The last great wave of deportations from the »Old Reich«

In the early morning hours of February 27, 1943, the so-called »Factory Action« began. Some 10,000 Jews still living in Germany – for the most part those employed as forced laborers in the armaments factories – were to be arrested simultaneously and deported to the extermination camps. It was the last great wave of deportations from what was called the Old Reich, a logistical undertaking that had to be planned in advance. The war was in its fourth year; from our knowing hindsight, the military and psychological turning point had already come – the Battle of Stalingrad had just been lost in catastrophe, the 6th Army destroyed. The so-called Thousand-Year Reich had a little more than 26 months left; the more hopeless the situation became, the more delusional and obsessive grew the rulers’ efforts at annihilation.

It may be for that reason that in some places there was already a little sabotage; in any case, word of the planned Factory Action spread in advance, and an impressive number of some four thousand people managed to go into hiding in time – thus began for them a long odyssey, dangerous at every moment, dependent on the goodwill of others.

The misery of those arrested in those days was indescribable. Many were seized in the middle of winter wearing nothing but their work smocks and loaded onto trucks; their relatives learned only hours later what had happened and in some cases needed days to discover the whereabouts of their family members. In Berlin, people were gathered at five different sites – in addition to Rosenstraße, these included the synagogue on Levetzowstraße and the stables of the barracks on Rathenower Straße, both in Moabit, a vehicle hall of the Hermann Göring barracks in Reinickendorf, and the hall of the entertainment venue »Clou« on Mauerstraße in Mitte. Many children, too, were simply taken along, as otherwise they would have been left alone at home. All those who could prove that they were living in an existing »mixed marriage« with an »Aryan« partner were taken directly to Rosenstraße – some of them released again immediately from there.
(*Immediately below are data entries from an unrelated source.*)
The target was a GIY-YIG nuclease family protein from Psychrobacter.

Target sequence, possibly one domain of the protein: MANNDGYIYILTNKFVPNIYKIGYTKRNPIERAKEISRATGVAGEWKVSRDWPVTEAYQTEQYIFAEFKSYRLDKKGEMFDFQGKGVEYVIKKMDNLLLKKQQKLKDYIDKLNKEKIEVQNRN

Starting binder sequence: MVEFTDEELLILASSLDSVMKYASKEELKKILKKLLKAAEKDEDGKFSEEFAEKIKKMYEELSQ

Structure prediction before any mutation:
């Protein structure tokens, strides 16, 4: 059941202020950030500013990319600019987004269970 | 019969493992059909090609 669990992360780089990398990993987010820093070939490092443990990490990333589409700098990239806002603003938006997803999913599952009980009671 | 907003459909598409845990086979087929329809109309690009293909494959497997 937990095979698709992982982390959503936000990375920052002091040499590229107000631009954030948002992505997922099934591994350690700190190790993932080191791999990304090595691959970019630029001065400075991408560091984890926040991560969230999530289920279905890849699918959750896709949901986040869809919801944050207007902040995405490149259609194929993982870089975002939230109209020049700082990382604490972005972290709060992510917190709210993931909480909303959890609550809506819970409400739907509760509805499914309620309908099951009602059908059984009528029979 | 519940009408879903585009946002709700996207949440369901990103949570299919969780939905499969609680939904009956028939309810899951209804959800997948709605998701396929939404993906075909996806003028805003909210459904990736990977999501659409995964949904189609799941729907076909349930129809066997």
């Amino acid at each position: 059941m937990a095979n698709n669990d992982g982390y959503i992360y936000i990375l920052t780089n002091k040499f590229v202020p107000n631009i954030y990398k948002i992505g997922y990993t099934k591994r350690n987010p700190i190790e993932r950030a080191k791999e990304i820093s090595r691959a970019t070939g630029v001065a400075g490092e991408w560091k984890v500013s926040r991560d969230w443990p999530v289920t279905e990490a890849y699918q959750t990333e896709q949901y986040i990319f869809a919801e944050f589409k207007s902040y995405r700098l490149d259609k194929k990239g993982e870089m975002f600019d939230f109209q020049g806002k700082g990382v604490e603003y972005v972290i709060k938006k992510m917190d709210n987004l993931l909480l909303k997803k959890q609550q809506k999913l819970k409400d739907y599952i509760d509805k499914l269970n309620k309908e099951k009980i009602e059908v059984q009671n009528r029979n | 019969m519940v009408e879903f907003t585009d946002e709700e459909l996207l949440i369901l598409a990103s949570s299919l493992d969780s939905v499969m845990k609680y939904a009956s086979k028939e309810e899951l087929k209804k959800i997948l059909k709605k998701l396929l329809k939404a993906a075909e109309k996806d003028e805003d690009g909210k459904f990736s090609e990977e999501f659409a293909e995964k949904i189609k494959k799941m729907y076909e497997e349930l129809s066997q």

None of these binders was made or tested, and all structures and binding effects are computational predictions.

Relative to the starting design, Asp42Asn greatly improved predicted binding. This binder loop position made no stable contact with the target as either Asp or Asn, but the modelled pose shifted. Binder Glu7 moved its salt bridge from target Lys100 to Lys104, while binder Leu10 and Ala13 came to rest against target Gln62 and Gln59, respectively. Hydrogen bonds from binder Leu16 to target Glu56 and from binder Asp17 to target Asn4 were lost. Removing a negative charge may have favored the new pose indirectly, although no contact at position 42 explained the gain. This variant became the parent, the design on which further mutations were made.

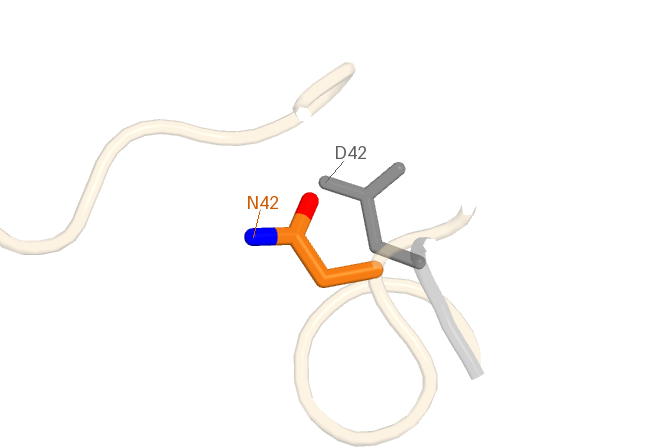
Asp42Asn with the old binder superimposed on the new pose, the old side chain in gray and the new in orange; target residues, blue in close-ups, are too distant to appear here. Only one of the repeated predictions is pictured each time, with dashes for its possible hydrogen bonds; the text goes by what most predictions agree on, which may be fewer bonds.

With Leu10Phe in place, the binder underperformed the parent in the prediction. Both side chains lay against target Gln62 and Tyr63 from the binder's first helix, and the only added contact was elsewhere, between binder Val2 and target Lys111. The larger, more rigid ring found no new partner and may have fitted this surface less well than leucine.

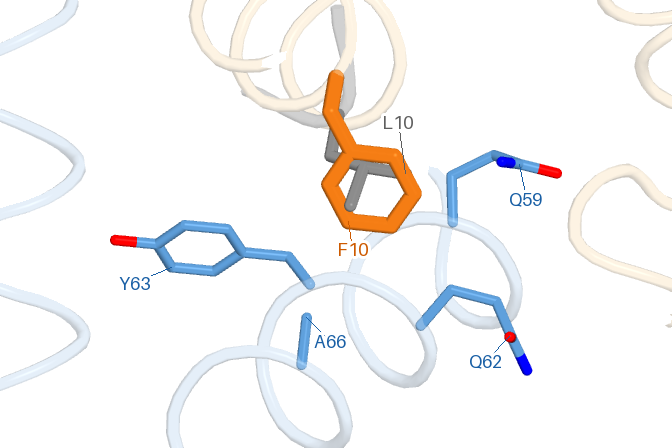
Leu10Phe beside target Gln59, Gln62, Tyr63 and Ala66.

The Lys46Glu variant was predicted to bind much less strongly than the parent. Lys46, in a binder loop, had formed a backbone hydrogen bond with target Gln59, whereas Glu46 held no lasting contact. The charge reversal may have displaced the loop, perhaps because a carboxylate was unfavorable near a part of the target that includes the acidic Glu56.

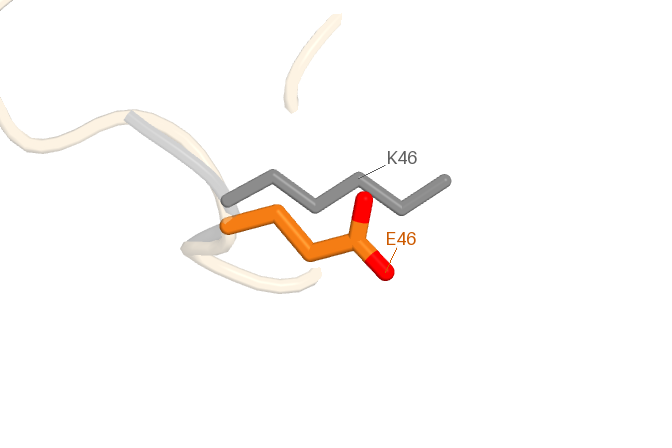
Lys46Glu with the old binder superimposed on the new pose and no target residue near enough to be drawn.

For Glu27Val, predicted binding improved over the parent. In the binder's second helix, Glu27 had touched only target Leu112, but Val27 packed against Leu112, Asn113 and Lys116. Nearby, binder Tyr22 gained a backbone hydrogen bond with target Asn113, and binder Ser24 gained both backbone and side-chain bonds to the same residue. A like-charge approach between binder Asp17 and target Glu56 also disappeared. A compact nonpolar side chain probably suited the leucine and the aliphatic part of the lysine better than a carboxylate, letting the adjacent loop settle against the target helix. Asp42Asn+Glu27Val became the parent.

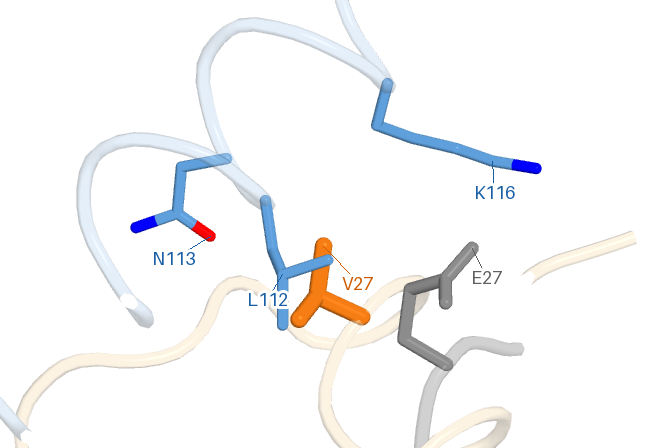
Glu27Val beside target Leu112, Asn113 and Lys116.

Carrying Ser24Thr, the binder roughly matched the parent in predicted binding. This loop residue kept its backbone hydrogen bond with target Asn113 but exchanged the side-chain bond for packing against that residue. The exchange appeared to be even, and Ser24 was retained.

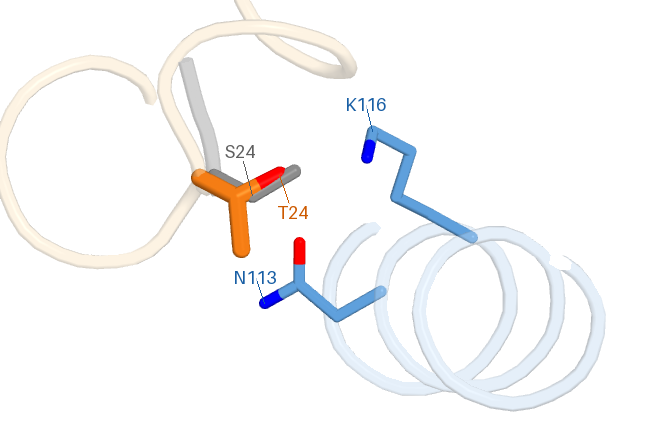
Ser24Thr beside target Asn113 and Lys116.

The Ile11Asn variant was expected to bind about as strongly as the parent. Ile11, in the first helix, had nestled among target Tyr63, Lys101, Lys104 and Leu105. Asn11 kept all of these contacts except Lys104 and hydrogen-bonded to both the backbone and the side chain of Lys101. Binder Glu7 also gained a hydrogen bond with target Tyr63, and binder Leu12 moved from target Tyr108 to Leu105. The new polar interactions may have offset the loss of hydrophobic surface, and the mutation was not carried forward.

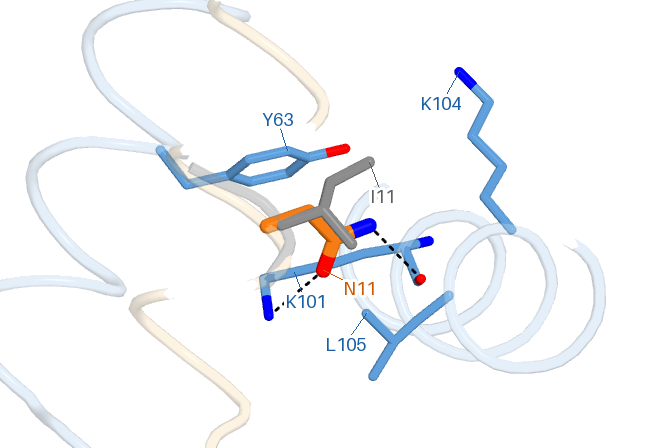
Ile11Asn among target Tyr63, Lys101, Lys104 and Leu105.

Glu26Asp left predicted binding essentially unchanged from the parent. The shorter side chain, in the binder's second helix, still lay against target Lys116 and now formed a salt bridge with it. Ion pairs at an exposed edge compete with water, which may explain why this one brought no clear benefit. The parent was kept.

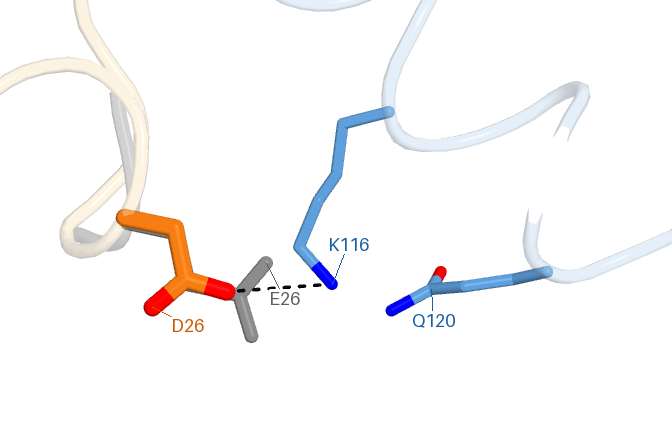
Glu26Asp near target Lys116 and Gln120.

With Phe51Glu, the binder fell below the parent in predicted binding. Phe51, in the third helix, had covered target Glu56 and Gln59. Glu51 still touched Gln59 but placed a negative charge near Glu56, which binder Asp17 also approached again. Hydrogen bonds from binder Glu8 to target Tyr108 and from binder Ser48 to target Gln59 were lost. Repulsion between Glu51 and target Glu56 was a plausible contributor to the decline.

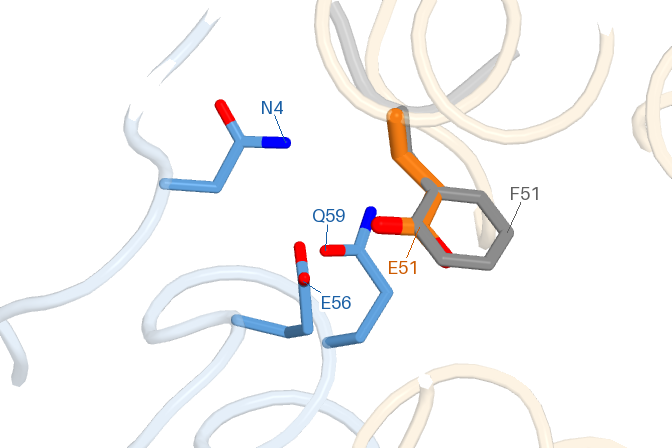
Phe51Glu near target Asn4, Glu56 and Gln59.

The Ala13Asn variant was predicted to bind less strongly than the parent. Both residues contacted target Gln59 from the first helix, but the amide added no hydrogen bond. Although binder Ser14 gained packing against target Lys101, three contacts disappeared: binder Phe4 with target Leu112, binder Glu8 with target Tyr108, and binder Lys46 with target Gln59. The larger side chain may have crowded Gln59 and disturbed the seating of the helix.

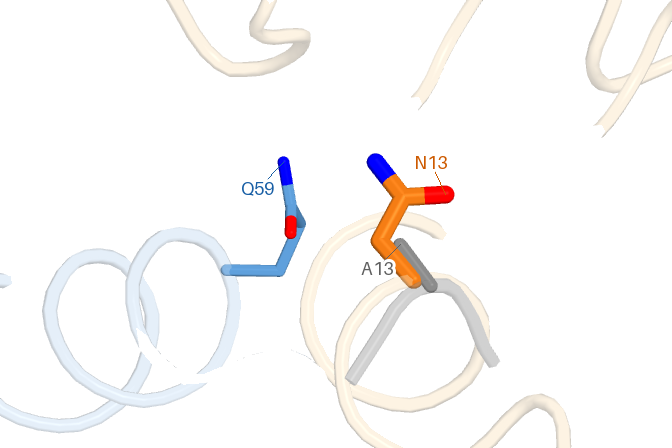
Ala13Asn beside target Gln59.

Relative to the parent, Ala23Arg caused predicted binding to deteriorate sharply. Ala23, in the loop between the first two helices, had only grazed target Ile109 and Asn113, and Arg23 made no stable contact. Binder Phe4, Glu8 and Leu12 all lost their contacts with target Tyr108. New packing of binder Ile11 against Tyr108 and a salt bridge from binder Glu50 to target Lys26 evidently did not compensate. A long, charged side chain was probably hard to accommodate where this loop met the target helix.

Telling details of Nazi history

All this went on for many days; the arrests did not end on February 27, nor did the general chaos. People from other collection points were transferred to Rosenstraße, and others moved out from there to different sites – for example, if their partners had died or if they were demonstrably no longer living with them. Only Jews in intact marriages with so-called »Aryans« were still protected; during the Factory Action these people were separated from the others and housed exclusively in Rosenstraße. For them, different rules still applied; quite a few of them were later placed in the last remaining Jewish administrative posts after their predecessors had been deported.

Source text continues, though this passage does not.